DIRECTIONS FOR THIS TASK. Print each entry as it appears. Images stay out of the copy.

[Stored data entries]
——————————

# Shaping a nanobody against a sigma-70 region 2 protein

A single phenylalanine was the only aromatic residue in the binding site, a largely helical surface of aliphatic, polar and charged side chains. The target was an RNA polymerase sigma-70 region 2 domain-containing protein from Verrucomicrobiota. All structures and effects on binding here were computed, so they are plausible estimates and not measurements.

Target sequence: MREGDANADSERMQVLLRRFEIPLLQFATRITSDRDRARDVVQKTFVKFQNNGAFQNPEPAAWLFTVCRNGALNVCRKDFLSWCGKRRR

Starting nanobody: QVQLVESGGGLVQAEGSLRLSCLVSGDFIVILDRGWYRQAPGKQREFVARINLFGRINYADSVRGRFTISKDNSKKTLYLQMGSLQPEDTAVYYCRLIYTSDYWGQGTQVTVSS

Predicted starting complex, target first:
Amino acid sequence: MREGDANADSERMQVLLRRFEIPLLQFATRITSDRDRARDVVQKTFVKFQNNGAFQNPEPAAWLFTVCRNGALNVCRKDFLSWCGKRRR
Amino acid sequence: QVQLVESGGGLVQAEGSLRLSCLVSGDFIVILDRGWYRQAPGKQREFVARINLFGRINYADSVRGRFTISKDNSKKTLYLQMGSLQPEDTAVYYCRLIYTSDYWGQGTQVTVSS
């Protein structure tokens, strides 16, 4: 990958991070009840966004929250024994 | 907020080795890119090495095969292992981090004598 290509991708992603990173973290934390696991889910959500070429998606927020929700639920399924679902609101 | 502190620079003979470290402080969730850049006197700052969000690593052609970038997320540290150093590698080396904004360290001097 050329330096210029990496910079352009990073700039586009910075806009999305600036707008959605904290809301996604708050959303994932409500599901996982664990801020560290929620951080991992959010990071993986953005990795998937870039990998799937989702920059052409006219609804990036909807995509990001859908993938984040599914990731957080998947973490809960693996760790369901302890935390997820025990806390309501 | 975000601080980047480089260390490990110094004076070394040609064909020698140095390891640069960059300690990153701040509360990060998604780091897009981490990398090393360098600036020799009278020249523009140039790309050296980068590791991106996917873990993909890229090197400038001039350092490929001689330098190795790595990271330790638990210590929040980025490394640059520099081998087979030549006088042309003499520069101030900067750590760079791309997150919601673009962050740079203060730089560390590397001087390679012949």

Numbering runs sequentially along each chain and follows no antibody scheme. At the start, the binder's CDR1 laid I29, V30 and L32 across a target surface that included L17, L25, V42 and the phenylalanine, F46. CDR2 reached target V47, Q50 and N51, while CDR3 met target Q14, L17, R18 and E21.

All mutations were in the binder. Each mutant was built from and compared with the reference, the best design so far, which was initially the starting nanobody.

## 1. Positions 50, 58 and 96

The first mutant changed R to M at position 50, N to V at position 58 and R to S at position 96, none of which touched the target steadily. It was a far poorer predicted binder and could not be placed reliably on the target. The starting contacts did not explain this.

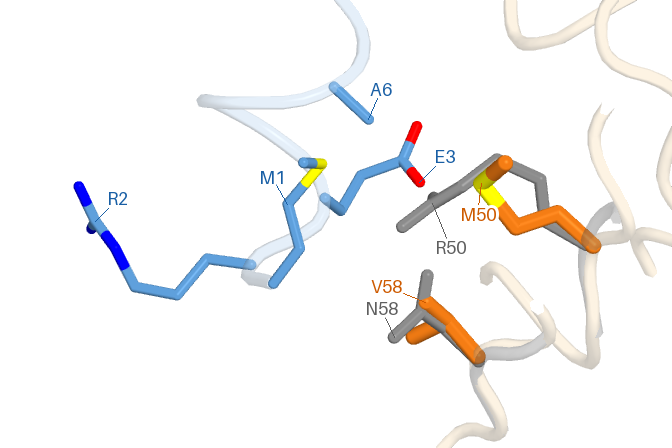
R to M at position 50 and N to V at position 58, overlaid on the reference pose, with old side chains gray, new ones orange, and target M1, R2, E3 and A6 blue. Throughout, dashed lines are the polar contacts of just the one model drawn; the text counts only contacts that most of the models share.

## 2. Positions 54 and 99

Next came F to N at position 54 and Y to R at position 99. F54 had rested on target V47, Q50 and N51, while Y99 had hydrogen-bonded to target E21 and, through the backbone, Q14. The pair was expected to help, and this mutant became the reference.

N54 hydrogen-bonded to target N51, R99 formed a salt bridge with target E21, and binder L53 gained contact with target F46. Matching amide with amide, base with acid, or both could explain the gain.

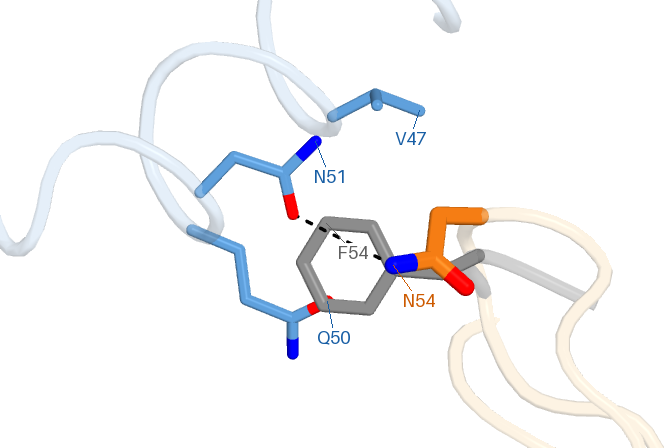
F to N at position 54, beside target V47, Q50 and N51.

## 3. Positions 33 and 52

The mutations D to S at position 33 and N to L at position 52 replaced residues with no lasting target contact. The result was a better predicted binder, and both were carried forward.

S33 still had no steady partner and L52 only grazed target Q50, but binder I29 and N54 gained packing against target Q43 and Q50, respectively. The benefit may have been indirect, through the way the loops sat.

——————————

WRITTEN REPLY.
# Shaping a nanobody against a sigma-70 region 2 protein

A single phenylalanine was the only aromatic residue in the binding site, a largely helical surface of aliphatic, polar and charged side chains. The target was an RNA polymerase sigma-70 region 2 domain-containing protein from Verrucomicrobiota. All structures and effects on binding here were computed, so they are plausible estimates and not measurements.

Target sequence: MREGDANADSERMQVLLRRFEIPLLQFATRITSDRDRARDVVQKTFVKFQNNGAFQNPEPAAWLFTVCRNGALNVCRKDFLSWCGKRRR

Starting nanobody: QVQLVESGGGLVQAEGSLRLSCLVSGDFIVILDRGWYRQAPGKQREFVARINLFGRINYADSVRGRFTISKDNSKKTLYLQMGSLQPEDTAVYYCRLIYTSDYWGQGTQVTVSS

Predicted starting complex, target first:
Amino acid sequence: MREGDANADSERMQVLLRRFEIPLLQFATRITSDRDRARDVVQKTFVKFQNNGAFQNPEPAAWLFTVCRNGALNVCRKDFLSWCGKRRR
Amino acid sequence: QVQLVESGGGLVQAEGSLRLSCLVSGDFIVILDRGWYRQAPGKQREFVARINLFGRINYADSVRGRFTISKDNSKKTLYLQMGSLQPEDTAVYYCRLIYTSDYWGQGTQVTVSS
């Protein structure tokens, strides 16, 4: 990958991070009840966004929250024994 | 907020080795890119090495095969292992981090004598 290509991708992603990173973290934390696991889910959500070429998606927020929700639920399924679902609101 | 502190620079003979470290402080969730850049006197700052969000690593052609970038997320540290150093590698080396904004360290001097 050329330096210029990496910079352009990073700039586009910075806009999305600036707008959605904290809301996604708050959303994932409500599901996982664990801020560290929620951080991992959010990071993986953005990795998937870039990998799937989702920059052409006219609804990036909807995509990001859908993938984040599914990731957080998947973490809960693996760790369901302890935390997820025990806390309501 | 975000601080980047480089260390490990110094004076070394040609064909020698140095390891640069960059300690990153701040509360990060998604780091897009981490990398090393360098600036020799009278020249523009140039790309050296980068590791991106996917873990993909890229090197400038001039350092490929001689330098190795790595990271330790638990210590929040980025490394640059520099081998087979030549006088042309003499520069101030900067750590760079791309997150919601673009962050740079203060730089560390590397001087390679012949």

Numbering runs sequentially along each chain and follows no antibody scheme. At the start, the binder's CDR1 laid I29, V30 and L32 across a target surface that included L17, L25, V42 and the phenylalanine, F46. CDR2 reached target V47, Q50 and N51, while CDR3 met target Q14, L17, R18 and E21.

All mutations were in the binder. Each mutant was built from and compared with the reference, the best design so far, which was initially the starting nanobody.

## 1. Positions 50, 58 and 96

The first mutant changed R to M at position 50, N to V at position 58 and R to S at position 96, none of which touched the target steadily. It was a far poorer predicted binder and could not be placed reliably on the target. The starting contacts did not explain this.

R to M at position 50 and N to V at position 58, overlaid on the reference pose, with old side chains gray, new ones orange, and target M1, R2, E3 and A6 blue. Throughout, dashed lines are the polar contacts of just the one model drawn; the text counts only contacts that most of the models share.

## 2. Positions 54 and 99

Next came F to N at position 54 and Y to R at position 99. F54 had rested on target V47, Q50 and N51, while Y99 had hydrogen-bonded to target E21 and, through the backbone, Q14. The pair was expected to help, and this mutant became the reference.

N54 hydrogen-bonded to target N51, R99 formed a salt bridge with target E21, and binder L53 gained contact with target F46. Matching amide with amide, base with acid, or both could explain the gain.

F to N at position 54, beside target V47, Q50 and N51.

## 3. Positions 33 and 52

The mutations D to S at position 33 and N to L at position 52 replaced residues with no lasting target contact. The result was a better predicted binder, and both were carried forward.

S33 still had no steady partner and L52 only grazed target Q50, but binder I29 and N54 gained packing against target Q43 and Q50, respectively. The benefit may have been indirect, through the way the loops sat.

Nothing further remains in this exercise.